[Opening INFORMATION SHOWN section]
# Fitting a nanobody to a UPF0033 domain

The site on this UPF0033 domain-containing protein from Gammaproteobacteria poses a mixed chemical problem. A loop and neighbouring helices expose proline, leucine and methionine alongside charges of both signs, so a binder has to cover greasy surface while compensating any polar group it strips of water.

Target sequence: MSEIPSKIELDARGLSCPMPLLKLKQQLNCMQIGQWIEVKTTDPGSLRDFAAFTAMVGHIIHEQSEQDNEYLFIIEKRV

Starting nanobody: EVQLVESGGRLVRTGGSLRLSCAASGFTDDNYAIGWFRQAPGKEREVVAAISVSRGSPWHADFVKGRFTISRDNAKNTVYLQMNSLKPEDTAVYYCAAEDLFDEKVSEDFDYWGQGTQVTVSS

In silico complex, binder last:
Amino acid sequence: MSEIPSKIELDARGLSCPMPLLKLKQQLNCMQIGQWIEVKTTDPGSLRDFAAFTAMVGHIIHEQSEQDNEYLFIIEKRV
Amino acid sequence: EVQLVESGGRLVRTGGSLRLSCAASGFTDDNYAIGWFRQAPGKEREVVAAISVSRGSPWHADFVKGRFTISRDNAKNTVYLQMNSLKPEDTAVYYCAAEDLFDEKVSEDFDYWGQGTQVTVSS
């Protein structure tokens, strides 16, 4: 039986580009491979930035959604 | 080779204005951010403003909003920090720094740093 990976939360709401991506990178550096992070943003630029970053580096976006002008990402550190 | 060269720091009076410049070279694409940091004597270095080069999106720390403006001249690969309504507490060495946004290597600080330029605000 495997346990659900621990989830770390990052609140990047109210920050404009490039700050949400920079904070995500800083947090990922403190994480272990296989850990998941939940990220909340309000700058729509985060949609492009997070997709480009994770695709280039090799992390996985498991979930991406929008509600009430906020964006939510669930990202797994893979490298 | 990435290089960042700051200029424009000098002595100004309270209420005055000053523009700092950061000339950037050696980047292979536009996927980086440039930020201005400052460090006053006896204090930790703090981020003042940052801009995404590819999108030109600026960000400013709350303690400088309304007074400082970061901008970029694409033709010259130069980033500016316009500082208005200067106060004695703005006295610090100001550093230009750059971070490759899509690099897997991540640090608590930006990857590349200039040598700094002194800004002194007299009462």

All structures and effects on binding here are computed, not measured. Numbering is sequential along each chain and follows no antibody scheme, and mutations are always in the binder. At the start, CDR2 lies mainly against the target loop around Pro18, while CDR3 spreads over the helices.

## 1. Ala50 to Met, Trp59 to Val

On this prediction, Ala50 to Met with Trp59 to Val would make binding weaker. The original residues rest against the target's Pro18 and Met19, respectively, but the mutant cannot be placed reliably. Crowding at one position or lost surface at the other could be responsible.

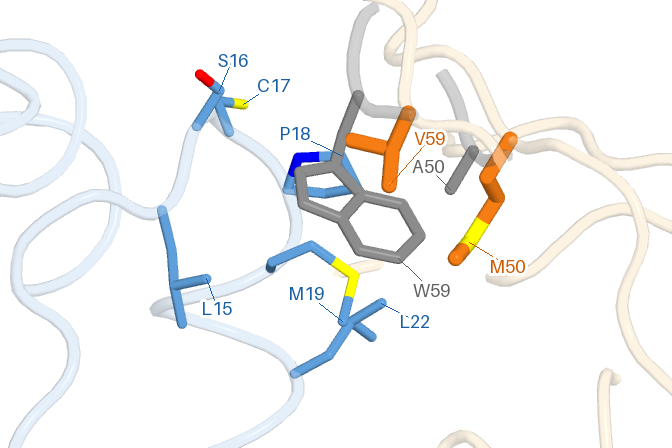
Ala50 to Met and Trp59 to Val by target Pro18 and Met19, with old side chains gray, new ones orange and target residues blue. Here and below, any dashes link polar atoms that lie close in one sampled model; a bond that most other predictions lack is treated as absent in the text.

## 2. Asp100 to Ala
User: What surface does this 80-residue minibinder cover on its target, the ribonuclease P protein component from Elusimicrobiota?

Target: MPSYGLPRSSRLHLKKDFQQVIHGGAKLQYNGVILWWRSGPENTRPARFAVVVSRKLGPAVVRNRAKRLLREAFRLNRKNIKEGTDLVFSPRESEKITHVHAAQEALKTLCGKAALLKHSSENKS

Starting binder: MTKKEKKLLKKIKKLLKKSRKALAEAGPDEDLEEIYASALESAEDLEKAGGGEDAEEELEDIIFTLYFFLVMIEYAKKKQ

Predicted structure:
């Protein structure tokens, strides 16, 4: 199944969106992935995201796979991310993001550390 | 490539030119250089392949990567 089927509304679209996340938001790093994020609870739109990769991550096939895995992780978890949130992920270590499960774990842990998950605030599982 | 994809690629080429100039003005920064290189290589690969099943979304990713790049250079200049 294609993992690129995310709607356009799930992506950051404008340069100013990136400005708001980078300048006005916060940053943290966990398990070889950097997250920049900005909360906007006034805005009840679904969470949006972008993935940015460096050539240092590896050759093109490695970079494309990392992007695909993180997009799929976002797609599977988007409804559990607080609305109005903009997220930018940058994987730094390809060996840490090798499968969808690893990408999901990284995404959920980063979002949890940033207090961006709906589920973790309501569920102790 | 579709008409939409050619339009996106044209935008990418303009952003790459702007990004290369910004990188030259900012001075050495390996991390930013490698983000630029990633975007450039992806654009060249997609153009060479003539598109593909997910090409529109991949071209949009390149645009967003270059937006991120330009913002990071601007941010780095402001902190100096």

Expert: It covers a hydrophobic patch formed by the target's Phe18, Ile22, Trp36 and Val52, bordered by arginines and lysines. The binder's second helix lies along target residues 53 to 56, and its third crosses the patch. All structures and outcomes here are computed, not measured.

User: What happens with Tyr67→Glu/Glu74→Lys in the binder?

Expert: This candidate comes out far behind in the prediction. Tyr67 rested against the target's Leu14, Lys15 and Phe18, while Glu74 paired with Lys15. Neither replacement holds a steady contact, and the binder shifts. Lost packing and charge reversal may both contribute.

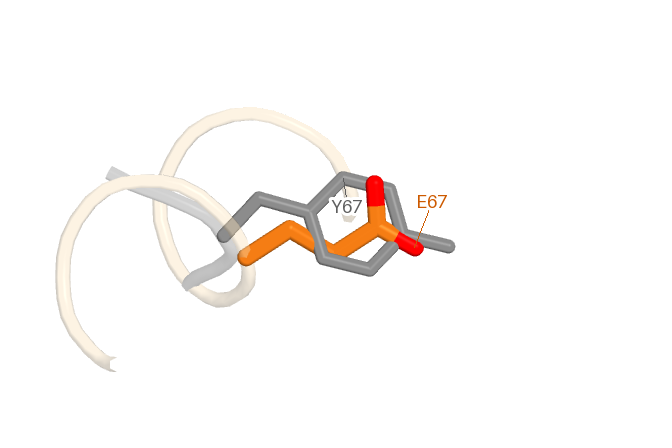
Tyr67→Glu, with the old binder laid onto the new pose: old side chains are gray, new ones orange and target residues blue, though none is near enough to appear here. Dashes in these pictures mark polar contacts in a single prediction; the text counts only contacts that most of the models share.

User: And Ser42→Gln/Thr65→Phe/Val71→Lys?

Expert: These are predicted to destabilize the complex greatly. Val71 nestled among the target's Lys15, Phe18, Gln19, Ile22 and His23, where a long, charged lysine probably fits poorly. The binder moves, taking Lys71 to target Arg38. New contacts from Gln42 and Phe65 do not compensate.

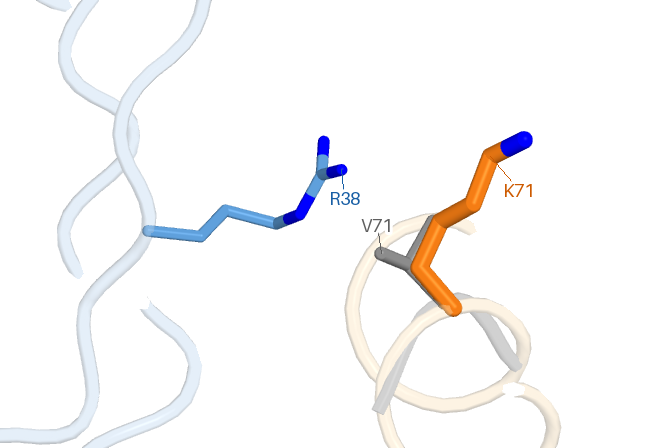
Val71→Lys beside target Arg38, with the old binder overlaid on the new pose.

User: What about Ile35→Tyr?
[Closing INFORMATION SHOWN section]
• **EXERCISE BRIEF**
Across all the records above, find each line with "acid" in it and copy it.

• **TASK OUTPUT**
Amino acid sequence: MSEIPSKIELDARGLSCPMPLLKLKQQLNCMQIGQWIEVKTTDPGSLRDFAAFTAMVGHIIHEQSEQDNEYLFIIEKRV
Amino acid sequence: EVQLVESGGRLVRTGGSLRLSCAASGFTDDNYAIGWFRQAPGKEREVVAAISVSRGSPWHADFVKGRFTISRDNAKNTVYLQMNSLKPEDTAVYYCAAEDLFDEKVSEDFDYWGQGTQVTVSS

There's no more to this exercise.